What is needed >> Return all of the data below verbatim and exclude every picture.

■ ■ ■

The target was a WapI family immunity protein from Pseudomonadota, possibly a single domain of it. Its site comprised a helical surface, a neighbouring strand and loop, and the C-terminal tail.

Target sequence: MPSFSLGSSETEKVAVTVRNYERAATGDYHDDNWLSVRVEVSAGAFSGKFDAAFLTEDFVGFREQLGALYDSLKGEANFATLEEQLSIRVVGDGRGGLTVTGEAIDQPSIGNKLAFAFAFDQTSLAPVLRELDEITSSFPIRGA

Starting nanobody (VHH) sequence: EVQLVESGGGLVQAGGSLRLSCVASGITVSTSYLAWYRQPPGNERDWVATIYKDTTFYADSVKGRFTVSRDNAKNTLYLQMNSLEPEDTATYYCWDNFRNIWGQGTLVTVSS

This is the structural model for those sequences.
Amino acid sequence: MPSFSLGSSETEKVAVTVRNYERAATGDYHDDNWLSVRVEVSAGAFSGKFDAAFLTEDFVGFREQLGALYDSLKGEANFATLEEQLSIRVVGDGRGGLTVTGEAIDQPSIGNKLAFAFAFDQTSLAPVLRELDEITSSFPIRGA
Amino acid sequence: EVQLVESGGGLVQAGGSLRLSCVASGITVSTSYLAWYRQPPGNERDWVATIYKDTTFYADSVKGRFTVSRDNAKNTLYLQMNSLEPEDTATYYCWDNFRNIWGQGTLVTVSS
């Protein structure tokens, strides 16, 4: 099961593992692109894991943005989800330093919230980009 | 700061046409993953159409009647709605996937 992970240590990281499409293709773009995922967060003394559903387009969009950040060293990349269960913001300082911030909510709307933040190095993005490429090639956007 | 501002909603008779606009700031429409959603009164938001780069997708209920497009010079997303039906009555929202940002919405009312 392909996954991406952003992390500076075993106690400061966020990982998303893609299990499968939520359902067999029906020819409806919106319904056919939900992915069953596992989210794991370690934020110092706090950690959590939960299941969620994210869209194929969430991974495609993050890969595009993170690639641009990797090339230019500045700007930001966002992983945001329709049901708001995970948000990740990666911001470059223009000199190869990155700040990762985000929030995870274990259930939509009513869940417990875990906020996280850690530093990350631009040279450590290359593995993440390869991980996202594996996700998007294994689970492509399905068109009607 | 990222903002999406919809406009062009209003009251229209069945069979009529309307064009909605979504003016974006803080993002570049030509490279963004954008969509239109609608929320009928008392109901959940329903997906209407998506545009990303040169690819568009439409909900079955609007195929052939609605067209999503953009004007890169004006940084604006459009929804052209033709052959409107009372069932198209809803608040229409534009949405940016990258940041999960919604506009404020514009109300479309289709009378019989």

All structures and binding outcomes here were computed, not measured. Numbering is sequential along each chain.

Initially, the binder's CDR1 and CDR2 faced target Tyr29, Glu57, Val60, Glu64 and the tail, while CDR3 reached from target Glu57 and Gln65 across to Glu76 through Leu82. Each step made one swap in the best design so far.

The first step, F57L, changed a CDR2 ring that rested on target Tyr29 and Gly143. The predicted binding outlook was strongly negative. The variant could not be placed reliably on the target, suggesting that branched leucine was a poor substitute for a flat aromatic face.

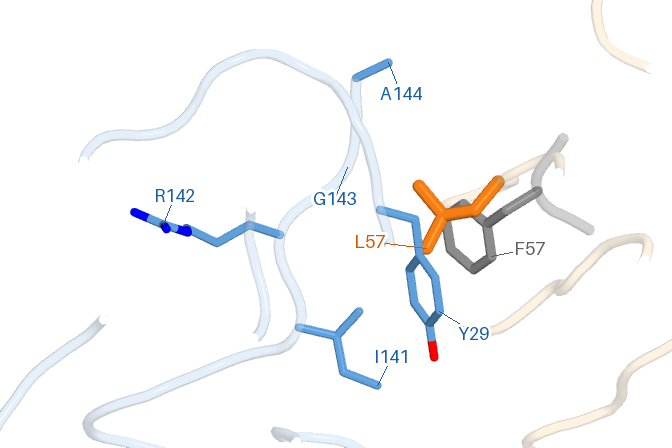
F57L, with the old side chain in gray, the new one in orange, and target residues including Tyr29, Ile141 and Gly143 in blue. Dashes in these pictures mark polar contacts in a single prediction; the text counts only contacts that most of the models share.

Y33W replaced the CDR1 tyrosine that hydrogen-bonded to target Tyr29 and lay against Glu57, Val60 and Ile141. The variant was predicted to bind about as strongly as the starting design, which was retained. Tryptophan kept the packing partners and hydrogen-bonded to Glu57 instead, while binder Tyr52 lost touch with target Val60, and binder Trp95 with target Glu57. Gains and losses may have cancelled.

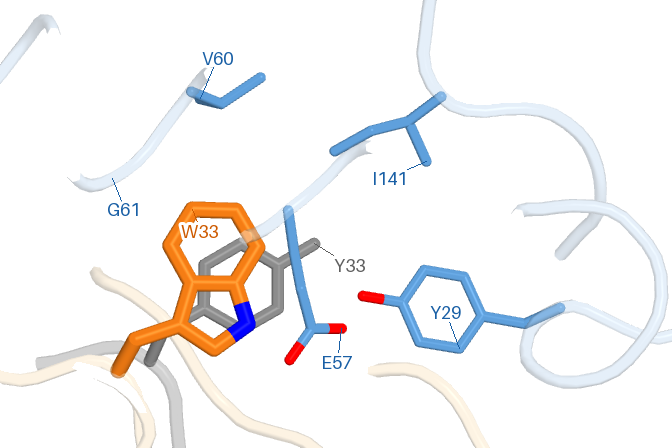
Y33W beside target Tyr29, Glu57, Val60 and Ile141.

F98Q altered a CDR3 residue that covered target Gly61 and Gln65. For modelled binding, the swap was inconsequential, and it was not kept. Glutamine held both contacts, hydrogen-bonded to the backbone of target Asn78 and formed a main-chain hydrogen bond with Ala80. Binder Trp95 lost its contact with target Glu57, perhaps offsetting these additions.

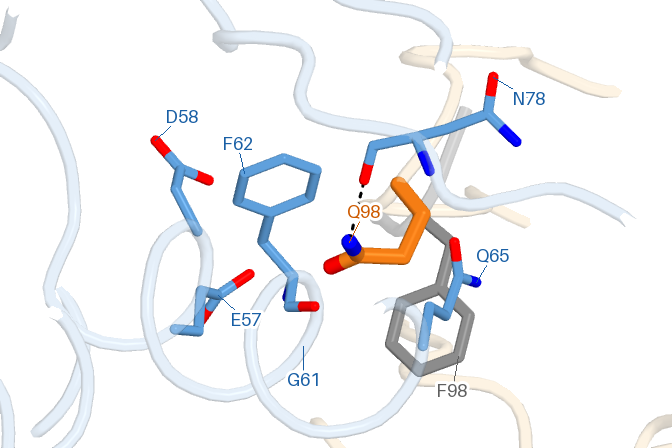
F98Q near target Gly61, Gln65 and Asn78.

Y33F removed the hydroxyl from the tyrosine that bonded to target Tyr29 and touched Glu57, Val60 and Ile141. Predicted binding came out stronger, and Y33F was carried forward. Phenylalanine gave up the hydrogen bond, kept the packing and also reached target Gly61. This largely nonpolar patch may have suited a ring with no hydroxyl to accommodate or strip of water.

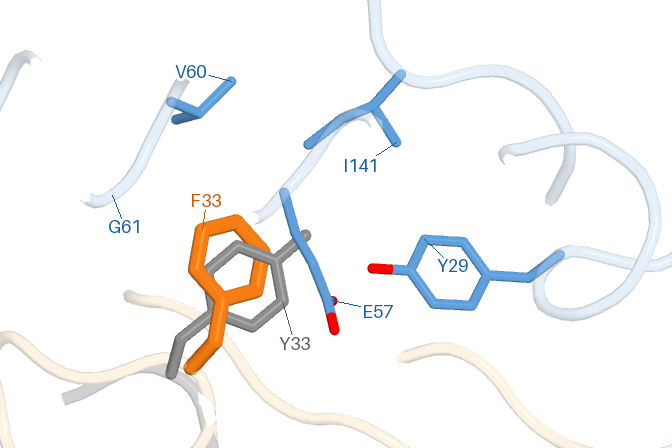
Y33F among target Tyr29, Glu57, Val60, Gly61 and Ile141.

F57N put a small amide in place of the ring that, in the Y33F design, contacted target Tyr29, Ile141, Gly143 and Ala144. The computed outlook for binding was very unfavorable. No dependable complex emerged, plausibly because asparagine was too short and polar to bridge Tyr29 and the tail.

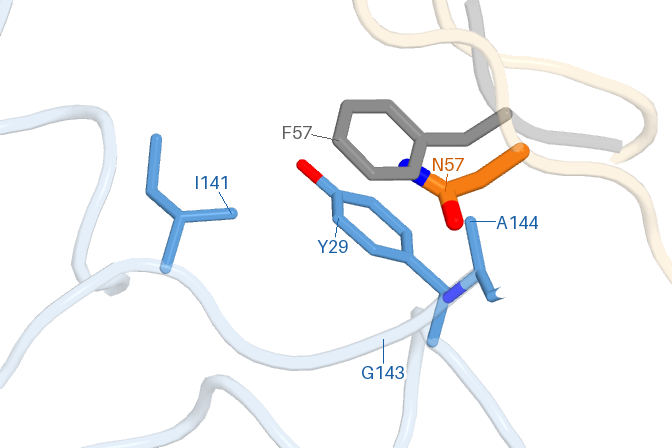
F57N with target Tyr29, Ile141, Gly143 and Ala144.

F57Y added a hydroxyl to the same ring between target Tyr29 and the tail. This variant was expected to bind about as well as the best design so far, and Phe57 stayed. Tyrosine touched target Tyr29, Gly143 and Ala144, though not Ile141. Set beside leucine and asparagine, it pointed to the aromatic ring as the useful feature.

■ ■ ■

Problem solution >>
The target was a WapI family immunity protein from Pseudomonadota, possibly a single domain of it. Its site comprised a helical surface, a neighbouring strand and loop, and the C-terminal tail.

Target sequence: MPSFSLGSSETEKVAVTVRNYERAATGDYHDDNWLSVRVEVSAGAFSGKFDAAFLTEDFVGFREQLGALYDSLKGEANFATLEEQLSIRVVGDGRGGLTVTGEAIDQPSIGNKLAFAFAFDQTSLAPVLRELDEITSSFPIRGA

Starting nanobody (VHH) sequence: EVQLVESGGGLVQAGGSLRLSCVASGITVSTSYLAWYRQPPGNERDWVATIYKDTTFYADSVKGRFTVSRDNAKNTLYLQMNSLEPEDTATYYCWDNFRNIWGQGTLVTVSS

This is the structural model for those sequences.
Amino acid sequence: MPSFSLGSSETEKVAVTVRNYERAATGDYHDDNWLSVRVEVSAGAFSGKFDAAFLTEDFVGFREQLGALYDSLKGEANFATLEEQLSIRVVGDGRGGLTVTGEAIDQPSIGNKLAFAFAFDQTSLAPVLRELDEITSSFPIRGA
Amino acid sequence: EVQLVESGGGLVQAGGSLRLSCVASGITVSTSYLAWYRQPPGNERDWVATIYKDTTFYADSVKGRFTVSRDNAKNTLYLQMNSLEPEDTATYYCWDNFRNIWGQGTLVTVSS
């Protein structure tokens, strides 16, 4: 099961593992692109894991943005989800330093919230980009 | 700061046409993953159409009647709605996937 992970240590990281499409293709773009995922967060003394559903387009969009950040060293990349269960913001300082911030909510709307933040190095993005490429090639956007 | 501002909603008779606009700031429409959603009164938001780069997708209920497009010079997303039906009555929202940002919405009312 392909996954991406952003992390500076075993106690400061966020990982998303893609299990499968939520359902067999029906020819409806919106319904056919939900992915069953596992989210794991370690934020110092706090950690959590939960299941969620994210869209194929969430991974495609993050890969595009993170690639641009990797090339230019500045700007930001966002992983945001329709049901708001995970948000990740990666911001470059223009000199190869990155700040990762985000929030995870274990259930939509009513869940417990875990906020996280850690530093990350631009040279450590290359593995993440390869991980996202594996996700998007294994689970492509399905068109009607 | 990222903002999406919809406009062009209003009251229209069945069979009529309307064009909605979504003016974006803080993002570049030509490279963004954008969509239109609608929320009928008392109901959940329903997906209407998506545009990303040169690819568009439409909900079955609007195929052939609605067209999503953009004007890169004006940084604006459009929804052209033709052959409107009372069932198209809803608040229409534009949405940016990258940041999960919604506009404020514009109300479309289709009378019989």

All structures and binding outcomes here were computed, not measured. Numbering is sequential along each chain.

Initially, the binder's CDR1 and CDR2 faced target Tyr29, Glu57, Val60, Glu64 and the tail, while CDR3 reached from target Glu57 and Gln65 across to Glu76 through Leu82. Each step made one swap in the best design so far.

The first step, F57L, changed a CDR2 ring that rested on target Tyr29 and Gly143. The predicted binding outlook was strongly negative. The variant could not be placed reliably on the target, suggesting that branched leucine was a poor substitute for a flat aromatic face.

F57L, with the old side chain in gray, the new one in orange, and target residues including Tyr29, Ile141 and Gly143 in blue. Dashes in these pictures mark polar contacts in a single prediction; the text counts only contacts that most of the models share.

Y33W replaced the CDR1 tyrosine that hydrogen-bonded to target Tyr29 and lay against Glu57, Val60 and Ile141. The variant was predicted to bind about as strongly as the starting design, which was retained. Tryptophan kept the packing partners and hydrogen-bonded to Glu57 instead, while binder Tyr52 lost touch with target Val60, and binder Trp95 with target Glu57. Gains and losses may have cancelled.

Y33W beside target Tyr29, Glu57, Val60 and Ile141.

F98Q altered a CDR3 residue that covered target Gly61 and Gln65. For modelled binding, the swap was inconsequential, and it was not kept. Glutamine held both contacts, hydrogen-bonded to the backbone of target Asn78 and formed a main-chain hydrogen bond with Ala80. Binder Trp95 lost its contact with target Glu57, perhaps offsetting these additions.

F98Q near target Gly61, Gln65 and Asn78.

Y33F removed the hydroxyl from the tyrosine that bonded to target Tyr29 and touched Glu57, Val60 and Ile141. Predicted binding came out stronger, and Y33F was carried forward. Phenylalanine gave up the hydrogen bond, kept the packing and also reached target Gly61. This largely nonpolar patch may have suited a ring with no hydroxyl to accommodate or strip of water.

Y33F among target Tyr29, Glu57, Val60, Gly61 and Ile141.

F57N put a small amide in place of the ring that, in the Y33F design, contacted target Tyr29, Ile141, Gly143 and Ala144. The computed outlook for binding was very unfavorable. No dependable complex emerged, plausibly because asparagine was too short and polar to bridge Tyr29 and the tail.

F57N with target Tyr29, Ile141, Gly143 and Ala144.

F57Y added a hydroxyl to the same ring between target Tyr29 and the tail. This variant was expected to bind about as well as the best design so far, and Phe57 stayed. Tyrosine touched target Tyr29, Gly143 and Ala144, though not Ile141. Set beside leucine and asparagine, it pointed to the aromatic ring as the useful feature.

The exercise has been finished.